Dumbledore nickte beunruhigt, und wich zurück. Snape nahm das als Zeichen, anzufangen.
"Voldemort hat herausgefunden, daß ich ein Spion bin. Er ließ mich den Trank als eine Art Strafe nehmen. Ich… ich habe ihn selbst vor knappen drei Monaten gebraut." Jetzt lachte er halb. "Ich habe nie gedacht, daß Voldemort Ironie so zu schätzen weiß. Er sagte er hätte einige zusätzliche Zutaten hinein gegeben, aber ich weiß nicht wofür. Der Trank scheint genauso zu wirken, wie er es tun soll." Plötzlich bekam Snape nicht mehr genug Luft und Dumbledore hielt seine Schultern. Snape erholte sich und sah mit entschlossenem Blick auf.
"Albus, ich…", aber mit einem Husten und einem plötzlichen Keuchen wurde ihm, klar daß er nur noch gutturale jammernde Geräusche machen konnte. Das Gift hatte schneller gewirkt, als er gedacht hatte… und er war verloren.
Die anderen erkannten offensichtlich diese armselige Entschuldigung für eine Stimme als ein Zeichen seines bevorstehenden Todes. Dumbledore nahm Snapes lange weiße Hände in die seinen und drückte sie fest. McGonagall schluchzte jetzt offen, und Harry packte auf einmal ihre dünne Taille und umarmte sie. Sie akzeptierte seine Umarmung überraschenderweise und streichelte sein Haar. Harry sah mit einem Ausdruck von Respekt und, seltsamerweise, Trauer, auf Snape hinunter.
Das war jetzt kaum noch wichtig. Snapes konnte kaum mehr sehen. Die Welt schien auf einmal entfernt und unscharf zu werden. Er fühlte dumpf, daß sein Kopf auf seine Brust sank, und irgendwie wurde es unnötig zu atmen.
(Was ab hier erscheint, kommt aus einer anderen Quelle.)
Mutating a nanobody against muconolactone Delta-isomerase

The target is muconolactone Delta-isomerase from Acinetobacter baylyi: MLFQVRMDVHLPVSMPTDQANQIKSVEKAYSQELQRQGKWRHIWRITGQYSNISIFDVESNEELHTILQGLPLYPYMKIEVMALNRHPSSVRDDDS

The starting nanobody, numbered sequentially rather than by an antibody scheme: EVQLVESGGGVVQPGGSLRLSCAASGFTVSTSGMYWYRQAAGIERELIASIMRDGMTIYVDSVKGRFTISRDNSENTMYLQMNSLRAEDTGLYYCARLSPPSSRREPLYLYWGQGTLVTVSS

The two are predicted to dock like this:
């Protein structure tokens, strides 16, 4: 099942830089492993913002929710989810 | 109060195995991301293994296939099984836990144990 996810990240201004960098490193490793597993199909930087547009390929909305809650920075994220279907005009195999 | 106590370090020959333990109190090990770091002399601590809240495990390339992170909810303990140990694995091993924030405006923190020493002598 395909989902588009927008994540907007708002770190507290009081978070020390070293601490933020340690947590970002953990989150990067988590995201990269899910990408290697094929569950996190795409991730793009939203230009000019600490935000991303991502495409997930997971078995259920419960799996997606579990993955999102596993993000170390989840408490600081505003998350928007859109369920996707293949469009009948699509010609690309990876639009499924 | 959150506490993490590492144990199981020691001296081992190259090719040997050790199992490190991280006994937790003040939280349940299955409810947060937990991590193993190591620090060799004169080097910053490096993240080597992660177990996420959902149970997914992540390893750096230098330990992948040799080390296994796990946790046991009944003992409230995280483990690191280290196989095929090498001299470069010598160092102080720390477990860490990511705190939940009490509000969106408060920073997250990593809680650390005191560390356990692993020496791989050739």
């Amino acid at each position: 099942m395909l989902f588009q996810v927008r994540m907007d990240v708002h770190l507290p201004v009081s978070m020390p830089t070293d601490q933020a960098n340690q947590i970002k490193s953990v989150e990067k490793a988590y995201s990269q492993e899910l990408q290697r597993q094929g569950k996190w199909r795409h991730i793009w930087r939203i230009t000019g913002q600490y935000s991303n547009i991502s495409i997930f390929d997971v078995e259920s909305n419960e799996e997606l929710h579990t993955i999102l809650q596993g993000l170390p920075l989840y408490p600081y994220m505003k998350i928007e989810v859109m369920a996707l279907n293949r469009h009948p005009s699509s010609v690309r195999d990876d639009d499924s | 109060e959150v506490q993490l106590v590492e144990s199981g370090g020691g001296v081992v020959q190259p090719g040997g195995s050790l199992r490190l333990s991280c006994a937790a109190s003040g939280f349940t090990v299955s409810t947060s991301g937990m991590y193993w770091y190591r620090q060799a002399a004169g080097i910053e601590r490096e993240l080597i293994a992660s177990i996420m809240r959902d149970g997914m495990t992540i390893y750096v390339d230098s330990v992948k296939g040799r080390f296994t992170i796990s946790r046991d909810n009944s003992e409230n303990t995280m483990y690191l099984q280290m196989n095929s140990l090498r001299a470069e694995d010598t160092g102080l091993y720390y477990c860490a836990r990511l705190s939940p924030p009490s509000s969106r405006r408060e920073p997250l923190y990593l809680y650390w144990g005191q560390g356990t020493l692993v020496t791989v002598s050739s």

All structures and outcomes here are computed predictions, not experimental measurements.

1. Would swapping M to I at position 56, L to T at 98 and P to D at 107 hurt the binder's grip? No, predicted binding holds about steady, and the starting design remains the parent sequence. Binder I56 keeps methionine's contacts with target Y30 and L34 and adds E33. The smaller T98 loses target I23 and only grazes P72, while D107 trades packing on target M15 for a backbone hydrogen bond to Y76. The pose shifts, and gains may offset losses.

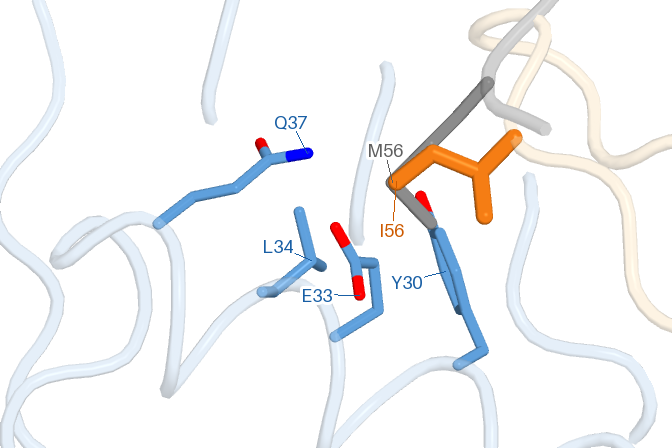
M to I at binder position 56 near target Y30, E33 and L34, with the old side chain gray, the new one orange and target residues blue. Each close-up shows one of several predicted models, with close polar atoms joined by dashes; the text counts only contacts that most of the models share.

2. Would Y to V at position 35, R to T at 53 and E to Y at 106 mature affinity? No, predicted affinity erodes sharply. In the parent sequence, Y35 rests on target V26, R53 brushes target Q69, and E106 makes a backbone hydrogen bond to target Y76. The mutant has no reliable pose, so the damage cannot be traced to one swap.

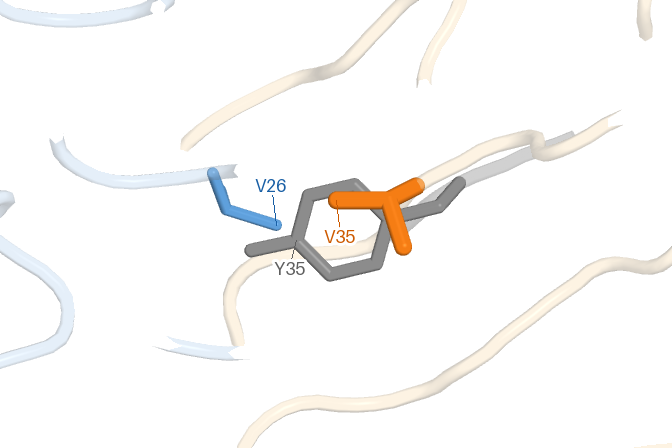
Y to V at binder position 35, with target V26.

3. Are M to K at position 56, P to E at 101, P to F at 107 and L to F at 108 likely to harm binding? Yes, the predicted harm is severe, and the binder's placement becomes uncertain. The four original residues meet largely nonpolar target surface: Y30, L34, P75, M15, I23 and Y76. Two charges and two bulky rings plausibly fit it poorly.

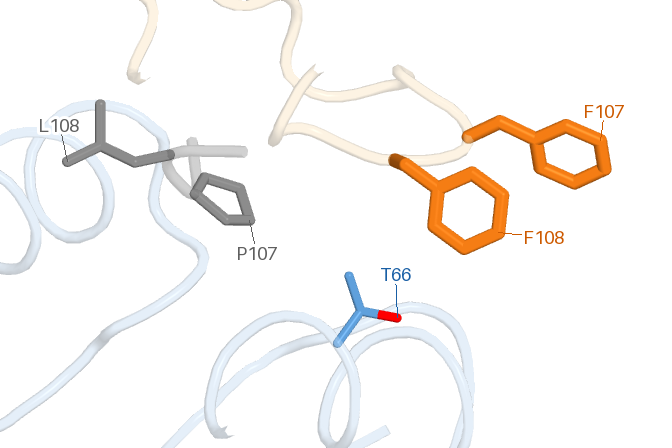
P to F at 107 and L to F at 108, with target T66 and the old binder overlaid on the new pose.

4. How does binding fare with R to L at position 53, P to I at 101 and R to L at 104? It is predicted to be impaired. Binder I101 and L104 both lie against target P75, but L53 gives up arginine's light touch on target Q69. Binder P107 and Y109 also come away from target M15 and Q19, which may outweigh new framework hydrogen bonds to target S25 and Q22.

Die aufkommende Dunkelheit war warm und einladend, und mit einem plötzlichen Gefühl hinterhältiger Aufregung wurde ihm klar, daß er endlich ohne Alpträume schlafen konnte.
Mit einem letzten Seufzer ergab sich Severus Snape dem Tod.
Und irgendwo, Meilen entfernt in Lucius Malfoys Herrenhaus, hielt ein beängstigender Mann eine äußerst große Schlange auf dem Schoß. Er lächelte und rieb mit seinen knochigen Fingern über den Kopf der Schlange. Zur Antwort zuckte ihre Zunge faul durch die Luft.
"Ja, Nagini, ich werde noch etwas länger warten. Er ist gerade erst gegangen, weißt du."
Die Schlange zuckte wie eine schwarze Peitsche in Voldemorts Armen und schien zu lächeln.
Voldemort untersuchte die leere Flasche des Trankes von Levattio, und sah dann hinunter auf seine rechte Hand, wo ein kaum verheilter Schnitt den Zeigefinger schmückte. "Ich frage mich aber, wie Severus sich mit meinem Blut anfreunden wird, wenn er in ein paar Monaten aufgeweckt wird."
Nagini fauchte ihre Freude über die Pläne des dunklen Lords.
Voldemort schob die Schlange vorsichtig von seinem Schoß, stand auf und ging zur Feuerstelle. Er sah zu wie die Flammen prasselten und ineinander verschmolzen, in einer Symphonie aus rot und orange, während die Schlange sich über die Länge seiner Beine rieb.
Voldemort lächelte wieder, und dieses Mal lag kein Lachen in seinen Augen. "Nein, Severus wird mir nicht entkommen. Nicht in diesem verkürzten Leben…"
Voldemort hob diei Schlange wieder auf und flüsterte "…noch in seinem Nächsten."
Der Mond schien sich auf einmal zu verdunkeln, und das Warten auf den nächsten Morgen war wirklich lang.